» **MATERIAL TO PROCESS**
::::::::

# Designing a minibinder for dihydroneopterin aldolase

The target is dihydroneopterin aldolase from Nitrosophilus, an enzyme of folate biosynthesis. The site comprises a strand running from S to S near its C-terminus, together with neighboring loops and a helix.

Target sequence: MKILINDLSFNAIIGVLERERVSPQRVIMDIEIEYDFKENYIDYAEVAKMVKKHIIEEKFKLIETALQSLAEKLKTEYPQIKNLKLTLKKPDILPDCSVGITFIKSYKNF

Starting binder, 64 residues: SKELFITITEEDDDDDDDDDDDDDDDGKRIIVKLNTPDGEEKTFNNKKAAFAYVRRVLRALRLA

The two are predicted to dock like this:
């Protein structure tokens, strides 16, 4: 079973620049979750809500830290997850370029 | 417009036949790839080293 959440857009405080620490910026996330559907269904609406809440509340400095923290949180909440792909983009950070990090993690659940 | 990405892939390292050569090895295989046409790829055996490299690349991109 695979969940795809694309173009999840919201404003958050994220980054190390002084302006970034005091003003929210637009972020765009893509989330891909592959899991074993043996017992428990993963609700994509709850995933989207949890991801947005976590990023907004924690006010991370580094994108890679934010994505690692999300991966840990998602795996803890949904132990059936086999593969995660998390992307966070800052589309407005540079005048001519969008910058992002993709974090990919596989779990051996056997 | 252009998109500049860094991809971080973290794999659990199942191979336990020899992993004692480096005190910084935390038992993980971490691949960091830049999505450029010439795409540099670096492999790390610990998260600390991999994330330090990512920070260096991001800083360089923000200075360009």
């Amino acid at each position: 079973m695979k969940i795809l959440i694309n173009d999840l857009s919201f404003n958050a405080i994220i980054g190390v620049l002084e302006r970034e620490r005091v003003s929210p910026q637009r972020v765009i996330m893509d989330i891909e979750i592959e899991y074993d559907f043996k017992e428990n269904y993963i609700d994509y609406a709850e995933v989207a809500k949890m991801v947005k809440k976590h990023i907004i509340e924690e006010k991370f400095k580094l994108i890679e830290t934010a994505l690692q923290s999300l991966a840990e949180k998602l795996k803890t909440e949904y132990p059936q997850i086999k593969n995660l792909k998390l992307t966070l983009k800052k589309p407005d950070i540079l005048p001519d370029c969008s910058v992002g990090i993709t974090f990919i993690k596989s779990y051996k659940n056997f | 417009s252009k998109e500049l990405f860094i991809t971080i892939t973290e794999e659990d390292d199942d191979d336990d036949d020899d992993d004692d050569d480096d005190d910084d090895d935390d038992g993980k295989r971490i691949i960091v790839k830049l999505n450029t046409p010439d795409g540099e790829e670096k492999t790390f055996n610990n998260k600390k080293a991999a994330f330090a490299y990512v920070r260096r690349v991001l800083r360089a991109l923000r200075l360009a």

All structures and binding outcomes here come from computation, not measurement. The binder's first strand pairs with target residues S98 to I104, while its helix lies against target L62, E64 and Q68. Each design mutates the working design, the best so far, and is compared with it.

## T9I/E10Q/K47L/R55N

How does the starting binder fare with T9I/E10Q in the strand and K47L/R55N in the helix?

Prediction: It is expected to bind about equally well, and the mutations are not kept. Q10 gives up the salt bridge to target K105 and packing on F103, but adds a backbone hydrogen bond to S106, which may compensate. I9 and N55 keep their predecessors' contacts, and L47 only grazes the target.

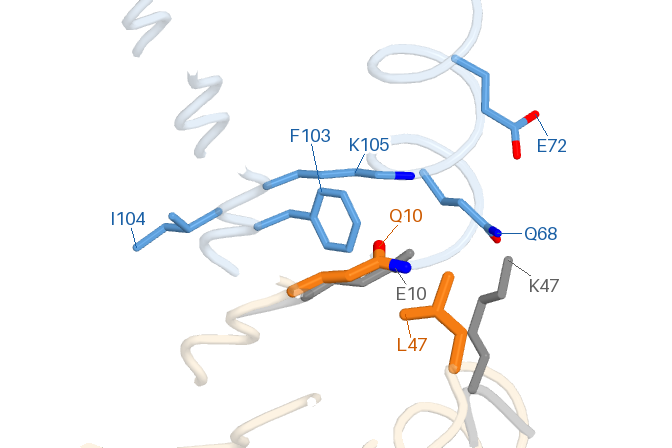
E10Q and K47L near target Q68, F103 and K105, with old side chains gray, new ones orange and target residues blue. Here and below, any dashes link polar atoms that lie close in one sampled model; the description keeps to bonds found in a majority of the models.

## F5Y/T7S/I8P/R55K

::::::::

When you copy the entries above, keep every word exactly and omit the images.

» **EXPECTED ANSWER**
# Designing a minibinder for dihydroneopterin aldolase

The target is dihydroneopterin aldolase from Nitrosophilus, an enzyme of folate biosynthesis. The site comprises a strand running from S to S near its C-terminus, together with neighboring loops and a helix.

Target sequence: MKILINDLSFNAIIGVLERERVSPQRVIMDIEIEYDFKENYIDYAEVAKMVKKHIIEEKFKLIETALQSLAEKLKTEYPQIKNLKLTLKKPDILPDCSVGITFIKSYKNF

Starting binder, 64 residues: SKELFITITEEDDDDDDDDDDDDDDDGKRIIVKLNTPDGEEKTFNNKKAAFAYVRRVLRALRLA

The two are predicted to dock like this:
């Protein structure tokens, strides 16, 4: 079973620049979750809500830290997850370029 | 417009036949790839080293 959440857009405080620490910026996330559907269904609406809440509340400095923290949180909440792909983009950070990090993690659940 | 990405892939390292050569090895295989046409790829055996490299690349991109 695979969940795809694309173009999840919201404003958050994220980054190390002084302006970034005091003003929210637009972020765009893509989330891909592959899991074993043996017992428990993963609700994509709850995933989207949890991801947005976590990023907004924690006010991370580094994108890679934010994505690692999300991966840990998602795996803890949904132990059936086999593969995660998390992307966070800052589309407005540079005048001519969008910058992002993709974090990919596989779990051996056997 | 252009998109500049860094991809971080973290794999659990199942191979336990020899992993004692480096005190910084935390038992993980971490691949960091830049999505450029010439795409540099670096492999790390610990998260600390991999994330330090990512920070260096991001800083360089923000200075360009």
């Amino acid at each position: 079973m695979k969940i795809l959440i694309n173009d999840l857009s919201f404003n958050a405080i994220i980054g190390v620049l002084e302006r970034e620490r005091v003003s929210p910026q637009r972020v765009i996330m893509d989330i891909e979750i592959e899991y074993d559907f043996k017992e428990n269904y993963i609700d994509y609406a709850e995933v989207a809500k949890m991801v947005k809440k976590h990023i907004i509340e924690e006010k991370f400095k580094l994108i890679e830290t934010a994505l690692q923290s999300l991966a840990e949180k998602l795996k803890t909440e949904y132990p059936q997850i086999k593969n995660l792909k998390l992307t966070l983009k800052k589309p407005d950070i540079l005048p001519d370029c969008s910058v992002g990090i993709t974090f990919i993690k596989s779990y051996k659940n056997f | 417009s252009k998109e500049l990405f860094i991809t971080i892939t973290e794999e659990d390292d199942d191979d336990d036949d020899d992993d004692d050569d480096d005190d910084d090895d935390d038992g993980k295989r971490i691949i960091v790839k830049l999505n450029t046409p010439d795409g540099e790829e670096k492999t790390f055996n610990n998260k600390k080293a991999a994330f330090a490299y990512v920070r260096r690349v991001l800083r360089a991109l923000r200075l360009a």

All structures and binding outcomes here come from computation, not measurement. The binder's first strand pairs with target residues S98 to I104, while its helix lies against target L62, E64 and Q68. Each design mutates the working design, the best so far, and is compared with it.

## T9I/E10Q/K47L/R55N

How does the starting binder fare with T9I/E10Q in the strand and K47L/R55N in the helix?

Prediction: It is expected to bind about equally well, and the mutations are not kept. Q10 gives up the salt bridge to target K105 and packing on F103, but adds a backbone hydrogen bond to S106, which may compensate. I9 and N55 keep their predecessors' contacts, and L47 only grazes the target.

E10Q and K47L near target Q68, F103 and K105, with old side chains gray, new ones orange and target residues blue. Here and below, any dashes link polar atoms that lie close in one sampled model; the description keeps to bonds found in a majority of the models.

## F5Y/T7S/I8P/R55K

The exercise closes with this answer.